What we can gather here from Le Tissier’s profile from the TransferLab tool is that she’s classified as a Ball-Playing central defender with a score of 96 against other WSL centre-backs. For anyone to be ranked in the 95th percentile or higher means they’re one of the best in their position. Let’s break down the statistics even more. The English defender’s best attributes are her Carries, Forward Passes Received, and Headers – Open Play defending. The first two categories are very much tied to her ball-playing abilities and indicate that she’s mainly there to ensure there is progression out from the back. Neither Mannion nor Thorisdottir were particularly impressive in their progression play, often opting for safer passes.

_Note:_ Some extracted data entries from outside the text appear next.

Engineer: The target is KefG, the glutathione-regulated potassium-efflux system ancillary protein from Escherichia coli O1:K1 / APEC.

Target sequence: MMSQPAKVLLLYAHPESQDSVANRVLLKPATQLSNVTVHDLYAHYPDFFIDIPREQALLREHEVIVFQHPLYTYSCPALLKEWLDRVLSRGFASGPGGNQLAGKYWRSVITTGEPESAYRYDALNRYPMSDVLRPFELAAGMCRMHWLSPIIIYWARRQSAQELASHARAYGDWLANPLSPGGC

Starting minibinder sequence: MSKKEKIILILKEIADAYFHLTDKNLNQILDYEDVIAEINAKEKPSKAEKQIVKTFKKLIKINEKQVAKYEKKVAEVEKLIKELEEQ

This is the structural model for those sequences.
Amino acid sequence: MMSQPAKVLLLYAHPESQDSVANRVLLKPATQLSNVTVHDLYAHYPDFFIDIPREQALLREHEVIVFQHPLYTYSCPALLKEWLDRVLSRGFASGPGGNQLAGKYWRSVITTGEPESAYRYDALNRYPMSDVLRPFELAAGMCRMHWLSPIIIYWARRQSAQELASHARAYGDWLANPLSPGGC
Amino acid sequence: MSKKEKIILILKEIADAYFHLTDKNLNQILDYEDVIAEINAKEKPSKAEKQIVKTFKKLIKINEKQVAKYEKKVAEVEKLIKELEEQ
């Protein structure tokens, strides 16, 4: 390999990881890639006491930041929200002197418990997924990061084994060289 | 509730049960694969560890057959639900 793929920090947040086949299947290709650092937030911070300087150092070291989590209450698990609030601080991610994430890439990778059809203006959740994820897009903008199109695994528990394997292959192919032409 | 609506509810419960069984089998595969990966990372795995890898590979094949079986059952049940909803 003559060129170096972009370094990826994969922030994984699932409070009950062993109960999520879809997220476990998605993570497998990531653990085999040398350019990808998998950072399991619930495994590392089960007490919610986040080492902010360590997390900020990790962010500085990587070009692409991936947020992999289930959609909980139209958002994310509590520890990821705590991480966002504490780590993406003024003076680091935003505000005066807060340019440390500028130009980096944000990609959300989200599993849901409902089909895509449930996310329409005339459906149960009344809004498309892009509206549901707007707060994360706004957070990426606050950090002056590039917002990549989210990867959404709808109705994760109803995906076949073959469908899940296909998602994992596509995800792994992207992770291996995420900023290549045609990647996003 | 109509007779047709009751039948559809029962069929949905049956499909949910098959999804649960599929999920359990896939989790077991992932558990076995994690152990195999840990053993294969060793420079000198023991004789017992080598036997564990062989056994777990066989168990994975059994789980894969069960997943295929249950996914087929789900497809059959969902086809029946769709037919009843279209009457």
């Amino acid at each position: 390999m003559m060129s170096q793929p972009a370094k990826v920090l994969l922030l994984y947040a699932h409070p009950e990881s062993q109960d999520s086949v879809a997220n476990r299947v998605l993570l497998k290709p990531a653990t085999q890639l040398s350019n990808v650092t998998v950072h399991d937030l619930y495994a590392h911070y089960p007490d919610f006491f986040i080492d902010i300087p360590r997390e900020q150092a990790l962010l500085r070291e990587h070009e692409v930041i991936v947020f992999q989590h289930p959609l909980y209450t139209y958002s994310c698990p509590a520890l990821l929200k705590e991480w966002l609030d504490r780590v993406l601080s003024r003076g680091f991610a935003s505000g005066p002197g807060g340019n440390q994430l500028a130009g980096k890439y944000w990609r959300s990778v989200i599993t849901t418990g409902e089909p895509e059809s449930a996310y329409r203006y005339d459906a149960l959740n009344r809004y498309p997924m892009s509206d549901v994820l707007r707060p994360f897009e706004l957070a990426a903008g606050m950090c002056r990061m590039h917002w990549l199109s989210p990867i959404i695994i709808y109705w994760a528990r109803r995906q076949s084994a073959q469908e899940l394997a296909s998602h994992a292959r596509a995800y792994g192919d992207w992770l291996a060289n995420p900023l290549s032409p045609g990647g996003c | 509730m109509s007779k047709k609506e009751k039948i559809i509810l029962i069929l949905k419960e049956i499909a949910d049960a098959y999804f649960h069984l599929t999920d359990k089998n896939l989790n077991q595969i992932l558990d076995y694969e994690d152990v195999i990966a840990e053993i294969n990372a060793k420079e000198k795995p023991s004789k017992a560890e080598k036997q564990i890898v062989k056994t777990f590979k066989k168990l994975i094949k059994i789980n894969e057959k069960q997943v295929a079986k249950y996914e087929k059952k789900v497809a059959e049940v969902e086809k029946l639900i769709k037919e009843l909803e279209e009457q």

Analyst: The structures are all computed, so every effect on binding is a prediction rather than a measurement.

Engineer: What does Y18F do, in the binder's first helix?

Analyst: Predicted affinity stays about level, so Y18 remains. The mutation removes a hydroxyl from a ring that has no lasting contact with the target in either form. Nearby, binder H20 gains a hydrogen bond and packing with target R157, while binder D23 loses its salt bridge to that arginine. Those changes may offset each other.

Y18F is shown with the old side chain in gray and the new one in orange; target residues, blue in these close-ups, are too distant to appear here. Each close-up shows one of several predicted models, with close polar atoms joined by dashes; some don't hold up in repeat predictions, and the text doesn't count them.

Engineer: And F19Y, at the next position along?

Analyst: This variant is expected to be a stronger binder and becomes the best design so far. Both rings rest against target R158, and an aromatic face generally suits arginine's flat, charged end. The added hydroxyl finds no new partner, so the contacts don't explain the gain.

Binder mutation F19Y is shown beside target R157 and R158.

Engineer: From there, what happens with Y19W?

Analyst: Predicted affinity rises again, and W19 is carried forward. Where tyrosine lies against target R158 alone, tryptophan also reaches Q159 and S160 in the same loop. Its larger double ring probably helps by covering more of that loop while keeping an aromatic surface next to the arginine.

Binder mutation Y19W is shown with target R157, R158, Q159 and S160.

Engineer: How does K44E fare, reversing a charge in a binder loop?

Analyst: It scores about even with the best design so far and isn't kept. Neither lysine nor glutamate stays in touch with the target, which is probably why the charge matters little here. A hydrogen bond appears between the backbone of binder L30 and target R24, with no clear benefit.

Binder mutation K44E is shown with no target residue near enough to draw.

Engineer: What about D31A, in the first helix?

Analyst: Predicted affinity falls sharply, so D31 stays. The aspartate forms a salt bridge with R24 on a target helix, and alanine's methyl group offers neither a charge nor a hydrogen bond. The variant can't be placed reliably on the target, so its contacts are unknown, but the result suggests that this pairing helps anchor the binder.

The radar comparison chart highlights the profile of Thorisdottir and Le Tissier to showcase their play style which at first glance shows an obvious difference between defending and progressive play. The Norwegian defender is comparatively a better defender, but Le Tissier is a better passer. Though defending is an obviously important aspect of the position, the job of a central defender is also being able to carry out both traits and given the presence of Millie Turner as Le Tissier’s partner, the defensive burden is shouldered by her while Le Tissier takes on the progressive defender role.

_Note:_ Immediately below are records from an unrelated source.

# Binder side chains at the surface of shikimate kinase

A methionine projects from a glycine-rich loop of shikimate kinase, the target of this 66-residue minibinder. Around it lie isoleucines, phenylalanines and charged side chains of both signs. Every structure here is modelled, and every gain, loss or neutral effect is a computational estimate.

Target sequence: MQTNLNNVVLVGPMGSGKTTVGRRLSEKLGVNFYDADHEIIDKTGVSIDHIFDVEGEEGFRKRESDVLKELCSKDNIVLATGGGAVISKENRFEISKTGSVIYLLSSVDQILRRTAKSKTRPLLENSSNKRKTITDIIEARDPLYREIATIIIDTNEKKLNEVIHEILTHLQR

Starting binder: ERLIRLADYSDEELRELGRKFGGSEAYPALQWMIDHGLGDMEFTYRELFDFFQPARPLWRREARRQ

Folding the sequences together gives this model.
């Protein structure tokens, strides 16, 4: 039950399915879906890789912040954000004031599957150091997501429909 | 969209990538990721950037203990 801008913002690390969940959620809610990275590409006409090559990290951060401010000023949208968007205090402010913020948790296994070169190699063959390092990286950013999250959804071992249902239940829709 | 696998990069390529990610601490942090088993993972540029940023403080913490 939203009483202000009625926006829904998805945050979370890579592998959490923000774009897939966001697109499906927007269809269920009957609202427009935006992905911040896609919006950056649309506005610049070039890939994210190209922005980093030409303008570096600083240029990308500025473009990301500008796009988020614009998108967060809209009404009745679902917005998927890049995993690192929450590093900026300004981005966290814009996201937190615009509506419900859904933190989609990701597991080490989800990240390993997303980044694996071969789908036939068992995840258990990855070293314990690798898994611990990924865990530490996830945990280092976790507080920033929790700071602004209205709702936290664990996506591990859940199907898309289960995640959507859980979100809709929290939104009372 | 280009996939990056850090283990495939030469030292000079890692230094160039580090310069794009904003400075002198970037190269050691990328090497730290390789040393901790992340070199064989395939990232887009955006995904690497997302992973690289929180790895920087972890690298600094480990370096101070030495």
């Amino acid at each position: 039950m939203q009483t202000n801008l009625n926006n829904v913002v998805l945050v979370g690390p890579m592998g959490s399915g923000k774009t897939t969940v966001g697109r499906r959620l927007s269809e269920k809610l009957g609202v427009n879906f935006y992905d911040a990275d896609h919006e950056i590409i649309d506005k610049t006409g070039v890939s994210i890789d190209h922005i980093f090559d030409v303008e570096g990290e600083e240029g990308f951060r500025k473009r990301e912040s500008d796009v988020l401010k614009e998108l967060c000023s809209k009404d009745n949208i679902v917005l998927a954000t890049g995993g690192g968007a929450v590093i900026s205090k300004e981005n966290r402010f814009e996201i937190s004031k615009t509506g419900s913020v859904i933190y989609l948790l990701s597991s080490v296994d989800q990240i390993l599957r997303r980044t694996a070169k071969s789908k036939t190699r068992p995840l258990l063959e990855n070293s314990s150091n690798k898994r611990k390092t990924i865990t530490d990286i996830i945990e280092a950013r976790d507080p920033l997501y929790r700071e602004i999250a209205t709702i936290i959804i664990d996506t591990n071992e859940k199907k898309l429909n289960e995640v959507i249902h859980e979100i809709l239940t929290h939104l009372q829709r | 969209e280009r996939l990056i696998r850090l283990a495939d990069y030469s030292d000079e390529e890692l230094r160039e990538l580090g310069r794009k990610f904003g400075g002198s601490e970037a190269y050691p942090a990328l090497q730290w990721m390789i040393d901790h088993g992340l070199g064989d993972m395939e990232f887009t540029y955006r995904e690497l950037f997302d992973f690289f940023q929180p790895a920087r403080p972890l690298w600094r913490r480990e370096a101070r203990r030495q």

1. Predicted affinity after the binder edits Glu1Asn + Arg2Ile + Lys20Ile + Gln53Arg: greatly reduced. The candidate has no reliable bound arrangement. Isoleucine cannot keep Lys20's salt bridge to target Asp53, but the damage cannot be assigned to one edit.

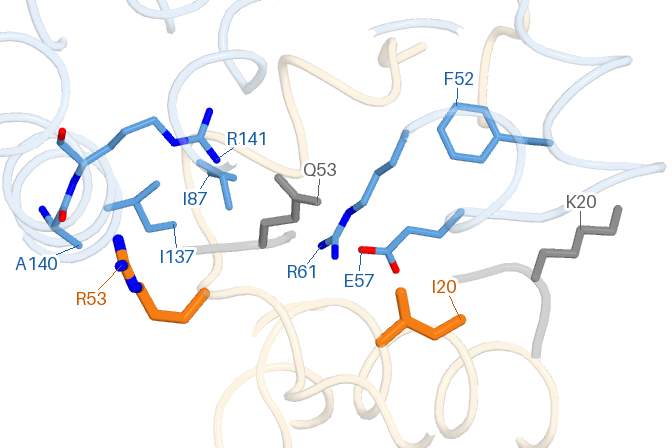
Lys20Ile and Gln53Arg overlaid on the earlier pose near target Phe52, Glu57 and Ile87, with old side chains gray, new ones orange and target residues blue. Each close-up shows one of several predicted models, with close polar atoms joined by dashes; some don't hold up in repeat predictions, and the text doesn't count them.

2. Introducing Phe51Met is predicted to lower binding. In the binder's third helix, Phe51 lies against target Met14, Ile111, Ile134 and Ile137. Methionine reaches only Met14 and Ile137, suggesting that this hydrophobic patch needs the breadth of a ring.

Even by looking at their comparative numbers from centre-back between last season and this season, Le Tissier is already averaging more Passes to the Final Third (7.77 p90 vs 6.49 p90), Forward Passes (25.36 p90 v 20.17 p90), and fewer Long Passes (8.39 p90 v 8.70 p90) in the WSL.

Though there is the added caveat of minutes played given we’re comparing Thorisdottir’s 2021/22 season and Le Tissier’s 2022/23 season, it still provides an indication towards the reasoning behind moving the former Brighton & Hove Albion full-back into a central area.

We may still see more examples of this conversion in future seasons, but the move itself isn’t as easy as it seems. It requires full-backs with a unique skill set, and most importantly, intelligence in positioning with speed. Who becomes the next versatile breakthrough star is anyone’s guess.